_Exercise details_: Using the entries below, copy exactly each line from the line with "G97N near target A76 and Y80." up to and including the line with "M98K near target P9, N51, A76, Y77 and Y80.", with every picture left out.

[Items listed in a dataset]
###

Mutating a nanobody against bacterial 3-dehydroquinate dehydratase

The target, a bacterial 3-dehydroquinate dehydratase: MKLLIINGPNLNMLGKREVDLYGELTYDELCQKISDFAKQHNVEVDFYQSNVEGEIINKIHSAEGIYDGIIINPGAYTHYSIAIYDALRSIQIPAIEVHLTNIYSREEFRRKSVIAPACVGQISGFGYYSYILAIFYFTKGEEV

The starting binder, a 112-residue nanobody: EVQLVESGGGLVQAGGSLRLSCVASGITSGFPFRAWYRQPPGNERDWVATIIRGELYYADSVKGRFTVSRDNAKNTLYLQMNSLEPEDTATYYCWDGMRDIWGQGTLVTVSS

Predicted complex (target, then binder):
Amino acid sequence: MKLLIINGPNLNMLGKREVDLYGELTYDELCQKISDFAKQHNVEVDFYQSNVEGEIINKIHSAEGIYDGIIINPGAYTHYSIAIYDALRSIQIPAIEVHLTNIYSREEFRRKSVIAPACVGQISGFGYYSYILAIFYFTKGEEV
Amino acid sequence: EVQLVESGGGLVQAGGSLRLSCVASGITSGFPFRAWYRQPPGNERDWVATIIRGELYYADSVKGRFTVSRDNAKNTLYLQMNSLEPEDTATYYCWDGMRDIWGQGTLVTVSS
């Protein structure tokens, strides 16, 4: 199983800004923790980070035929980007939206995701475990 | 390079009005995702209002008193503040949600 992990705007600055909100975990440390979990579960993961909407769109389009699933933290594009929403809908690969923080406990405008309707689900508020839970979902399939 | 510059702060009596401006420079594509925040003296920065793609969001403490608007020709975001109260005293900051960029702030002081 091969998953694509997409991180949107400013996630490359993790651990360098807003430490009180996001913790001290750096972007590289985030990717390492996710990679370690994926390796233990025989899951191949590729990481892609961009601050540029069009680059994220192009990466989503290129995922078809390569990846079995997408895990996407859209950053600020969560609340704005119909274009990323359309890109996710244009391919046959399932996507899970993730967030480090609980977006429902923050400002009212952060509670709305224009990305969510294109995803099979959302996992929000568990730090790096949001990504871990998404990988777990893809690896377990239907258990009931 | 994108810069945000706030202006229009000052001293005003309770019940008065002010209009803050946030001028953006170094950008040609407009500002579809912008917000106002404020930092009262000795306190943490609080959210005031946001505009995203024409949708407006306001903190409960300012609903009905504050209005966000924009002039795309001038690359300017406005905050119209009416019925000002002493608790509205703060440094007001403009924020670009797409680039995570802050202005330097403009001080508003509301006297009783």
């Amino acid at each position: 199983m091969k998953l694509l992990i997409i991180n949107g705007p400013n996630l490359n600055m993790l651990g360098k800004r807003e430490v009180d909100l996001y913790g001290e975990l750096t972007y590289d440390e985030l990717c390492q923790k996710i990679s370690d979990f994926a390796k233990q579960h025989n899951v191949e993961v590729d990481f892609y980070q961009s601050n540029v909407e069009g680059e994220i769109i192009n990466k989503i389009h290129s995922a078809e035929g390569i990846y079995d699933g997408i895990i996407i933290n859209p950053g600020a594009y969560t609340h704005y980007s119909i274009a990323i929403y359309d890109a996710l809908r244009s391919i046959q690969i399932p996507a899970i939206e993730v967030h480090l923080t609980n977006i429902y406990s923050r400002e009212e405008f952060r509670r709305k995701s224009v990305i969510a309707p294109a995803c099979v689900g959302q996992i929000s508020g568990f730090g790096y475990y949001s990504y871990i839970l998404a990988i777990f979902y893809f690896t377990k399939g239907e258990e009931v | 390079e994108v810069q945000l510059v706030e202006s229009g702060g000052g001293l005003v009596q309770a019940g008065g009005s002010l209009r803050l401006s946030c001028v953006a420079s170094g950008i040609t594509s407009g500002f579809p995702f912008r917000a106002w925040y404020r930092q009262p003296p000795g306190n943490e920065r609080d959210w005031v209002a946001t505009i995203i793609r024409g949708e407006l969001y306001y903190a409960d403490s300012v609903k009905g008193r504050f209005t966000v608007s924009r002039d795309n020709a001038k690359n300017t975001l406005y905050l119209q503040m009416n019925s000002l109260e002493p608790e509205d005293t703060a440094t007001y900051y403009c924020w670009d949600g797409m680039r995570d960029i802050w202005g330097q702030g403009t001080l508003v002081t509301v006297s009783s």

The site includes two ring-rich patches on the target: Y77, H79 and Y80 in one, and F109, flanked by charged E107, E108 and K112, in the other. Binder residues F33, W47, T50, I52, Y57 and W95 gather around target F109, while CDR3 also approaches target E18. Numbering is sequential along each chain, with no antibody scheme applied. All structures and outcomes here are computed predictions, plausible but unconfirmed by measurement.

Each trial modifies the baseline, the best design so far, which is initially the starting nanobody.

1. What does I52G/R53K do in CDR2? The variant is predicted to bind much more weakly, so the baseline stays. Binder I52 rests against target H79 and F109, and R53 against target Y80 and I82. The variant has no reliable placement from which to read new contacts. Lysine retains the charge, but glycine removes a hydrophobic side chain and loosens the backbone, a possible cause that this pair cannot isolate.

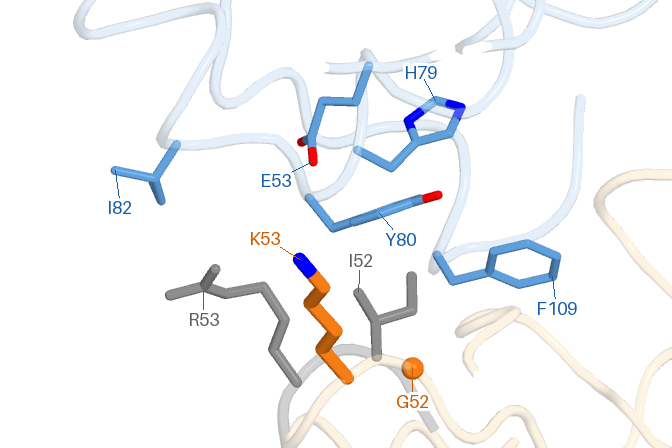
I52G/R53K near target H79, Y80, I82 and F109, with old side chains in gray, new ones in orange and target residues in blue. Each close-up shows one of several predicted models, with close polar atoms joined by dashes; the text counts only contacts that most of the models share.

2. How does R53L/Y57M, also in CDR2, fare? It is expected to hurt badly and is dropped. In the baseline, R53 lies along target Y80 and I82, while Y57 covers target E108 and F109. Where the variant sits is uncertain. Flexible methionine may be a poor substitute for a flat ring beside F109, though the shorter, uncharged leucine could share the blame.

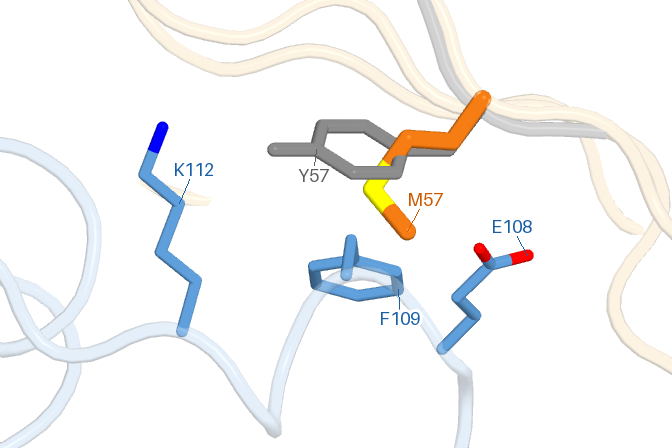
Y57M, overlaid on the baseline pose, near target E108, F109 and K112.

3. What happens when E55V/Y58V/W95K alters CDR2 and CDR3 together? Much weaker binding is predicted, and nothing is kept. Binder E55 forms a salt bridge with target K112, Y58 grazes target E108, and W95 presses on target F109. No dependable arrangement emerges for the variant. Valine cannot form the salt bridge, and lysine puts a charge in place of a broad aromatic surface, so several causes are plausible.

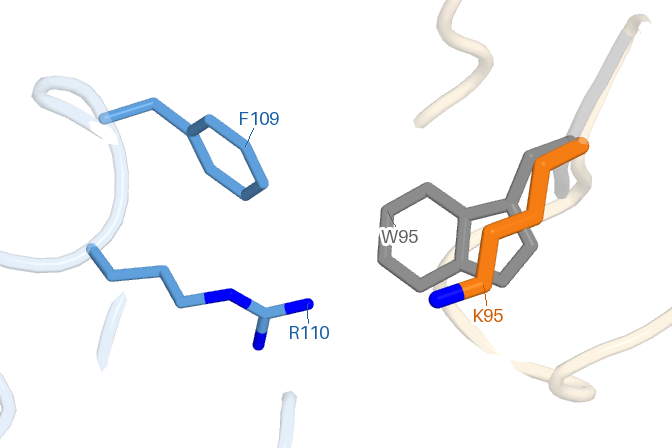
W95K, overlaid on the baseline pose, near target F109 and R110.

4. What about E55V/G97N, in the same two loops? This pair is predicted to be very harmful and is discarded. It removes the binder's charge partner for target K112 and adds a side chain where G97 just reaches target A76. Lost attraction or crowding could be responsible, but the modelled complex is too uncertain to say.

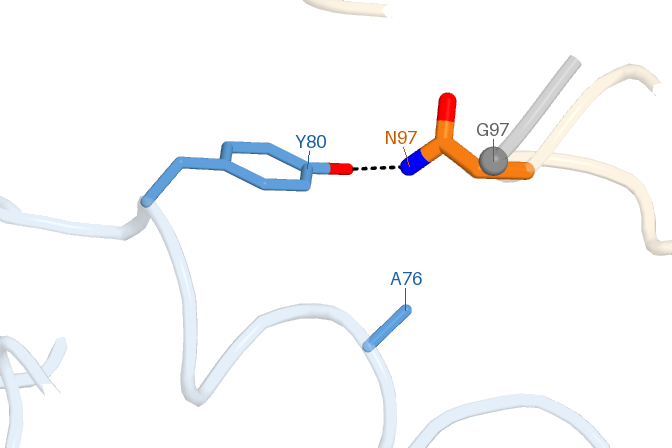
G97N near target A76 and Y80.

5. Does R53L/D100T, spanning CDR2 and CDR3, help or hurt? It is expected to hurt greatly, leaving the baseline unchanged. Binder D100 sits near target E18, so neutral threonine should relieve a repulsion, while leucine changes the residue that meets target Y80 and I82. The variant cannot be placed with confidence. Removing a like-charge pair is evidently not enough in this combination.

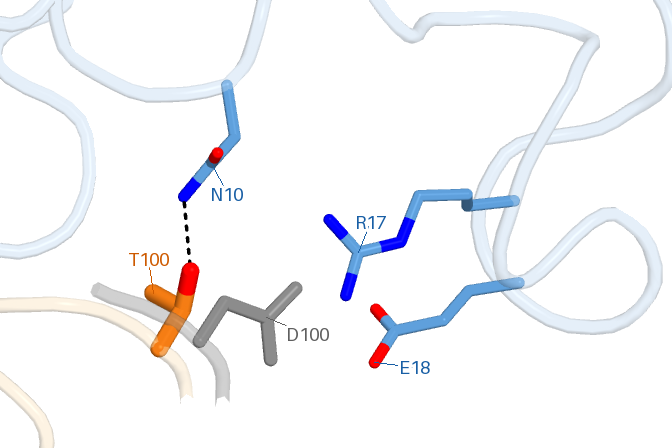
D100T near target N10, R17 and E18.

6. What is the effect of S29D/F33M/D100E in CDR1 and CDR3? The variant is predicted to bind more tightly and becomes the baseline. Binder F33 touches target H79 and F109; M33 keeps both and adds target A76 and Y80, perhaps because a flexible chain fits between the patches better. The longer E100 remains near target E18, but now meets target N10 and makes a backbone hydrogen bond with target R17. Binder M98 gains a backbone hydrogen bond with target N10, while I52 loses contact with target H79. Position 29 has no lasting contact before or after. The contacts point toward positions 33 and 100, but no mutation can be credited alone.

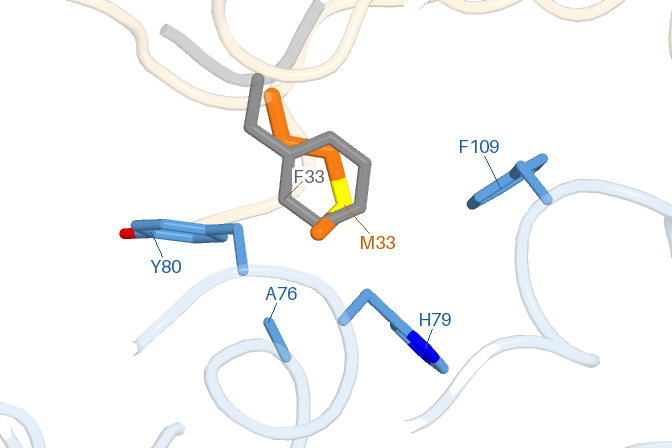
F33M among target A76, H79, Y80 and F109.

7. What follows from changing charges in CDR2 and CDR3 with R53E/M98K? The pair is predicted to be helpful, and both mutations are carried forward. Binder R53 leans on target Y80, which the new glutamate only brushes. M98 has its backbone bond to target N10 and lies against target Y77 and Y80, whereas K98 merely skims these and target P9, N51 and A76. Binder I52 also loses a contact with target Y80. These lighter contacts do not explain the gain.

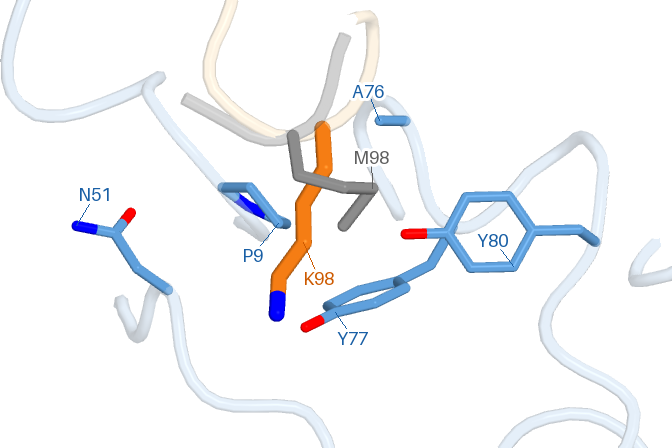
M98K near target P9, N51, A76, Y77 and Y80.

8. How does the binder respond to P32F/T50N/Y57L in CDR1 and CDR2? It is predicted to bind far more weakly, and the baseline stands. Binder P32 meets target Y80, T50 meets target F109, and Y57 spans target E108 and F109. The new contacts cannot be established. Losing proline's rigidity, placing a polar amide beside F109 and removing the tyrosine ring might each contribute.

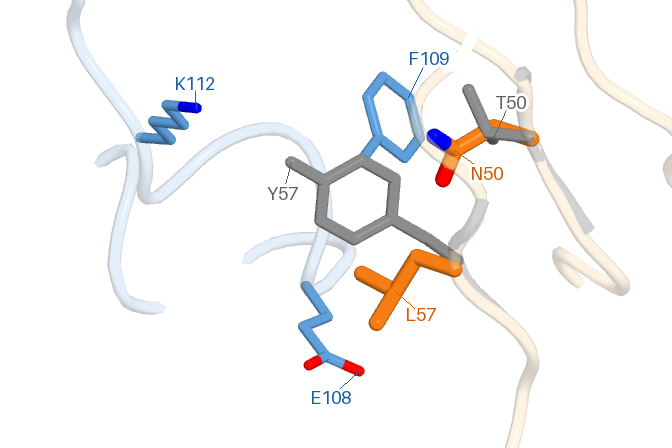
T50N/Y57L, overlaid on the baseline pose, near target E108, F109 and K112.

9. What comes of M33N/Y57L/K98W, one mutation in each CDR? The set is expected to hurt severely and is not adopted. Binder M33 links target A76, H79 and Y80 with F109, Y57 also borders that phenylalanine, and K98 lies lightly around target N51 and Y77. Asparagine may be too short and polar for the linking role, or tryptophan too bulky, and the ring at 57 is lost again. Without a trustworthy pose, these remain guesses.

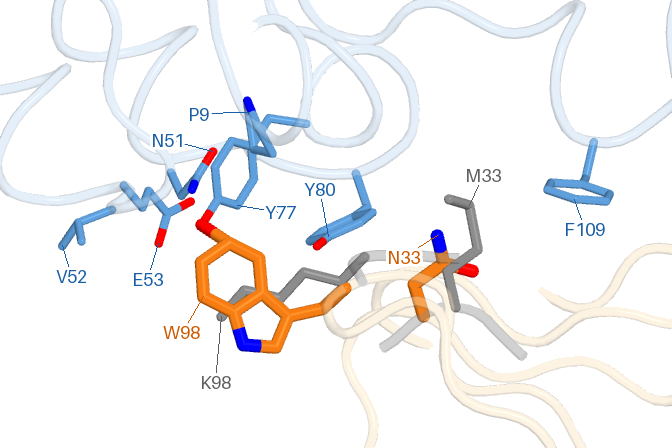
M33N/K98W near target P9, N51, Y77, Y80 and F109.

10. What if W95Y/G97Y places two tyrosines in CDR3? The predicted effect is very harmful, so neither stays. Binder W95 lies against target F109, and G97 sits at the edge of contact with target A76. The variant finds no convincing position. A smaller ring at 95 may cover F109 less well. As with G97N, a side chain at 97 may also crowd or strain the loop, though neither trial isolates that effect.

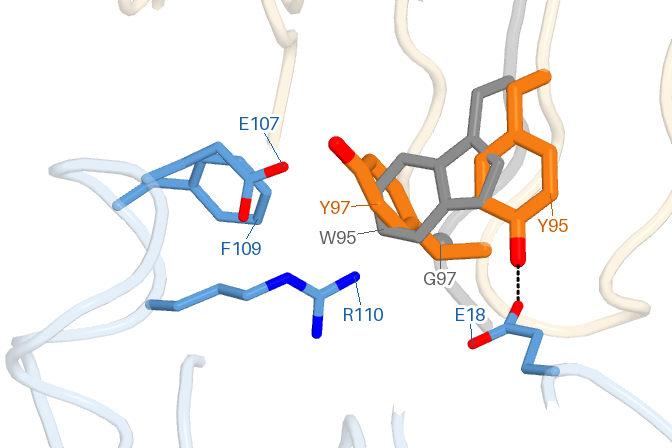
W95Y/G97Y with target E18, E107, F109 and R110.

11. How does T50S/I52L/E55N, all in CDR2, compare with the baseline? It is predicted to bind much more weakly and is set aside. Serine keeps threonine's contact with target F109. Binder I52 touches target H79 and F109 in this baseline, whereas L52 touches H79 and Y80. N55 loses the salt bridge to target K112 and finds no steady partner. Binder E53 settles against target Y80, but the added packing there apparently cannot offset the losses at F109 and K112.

###

_Written response_:
G97N near target A76 and Y80.

5. Does R53L/D100T, spanning CDR2 and CDR3, help or hurt? It is expected to hurt greatly, leaving the baseline unchanged. Binder D100 sits near target E18, so neutral threonine should relieve a repulsion, while leucine changes the residue that meets target Y80 and I82. The variant cannot be placed with confidence. Removing a like-charge pair is evidently not enough in this combination.

D100T near target N10, R17 and E18.

6. What is the effect of S29D/F33M/D100E in CDR1 and CDR3? The variant is predicted to bind more tightly and becomes the baseline. Binder F33 touches target H79 and F109; M33 keeps both and adds target A76 and Y80, perhaps because a flexible chain fits between the patches better. The longer E100 remains near target E18, but now meets target N10 and makes a backbone hydrogen bond with target R17. Binder M98 gains a backbone hydrogen bond with target N10, while I52 loses contact with target H79. Position 29 has no lasting contact before or after. The contacts point toward positions 33 and 100, but no mutation can be credited alone.

F33M among target A76, H79, Y80 and F109.

7. What follows from changing charges in CDR2 and CDR3 with R53E/M98K? The pair is predicted to be helpful, and both mutations are carried forward. Binder R53 leans on target Y80, which the new glutamate only brushes. M98 has its backbone bond to target N10 and lies against target Y77 and Y80, whereas K98 merely skims these and target P9, N51 and A76. Binder I52 also loses a contact with target Y80. These lighter contacts do not explain the gain.

M98K near target P9, N51, A76, Y77 and Y80.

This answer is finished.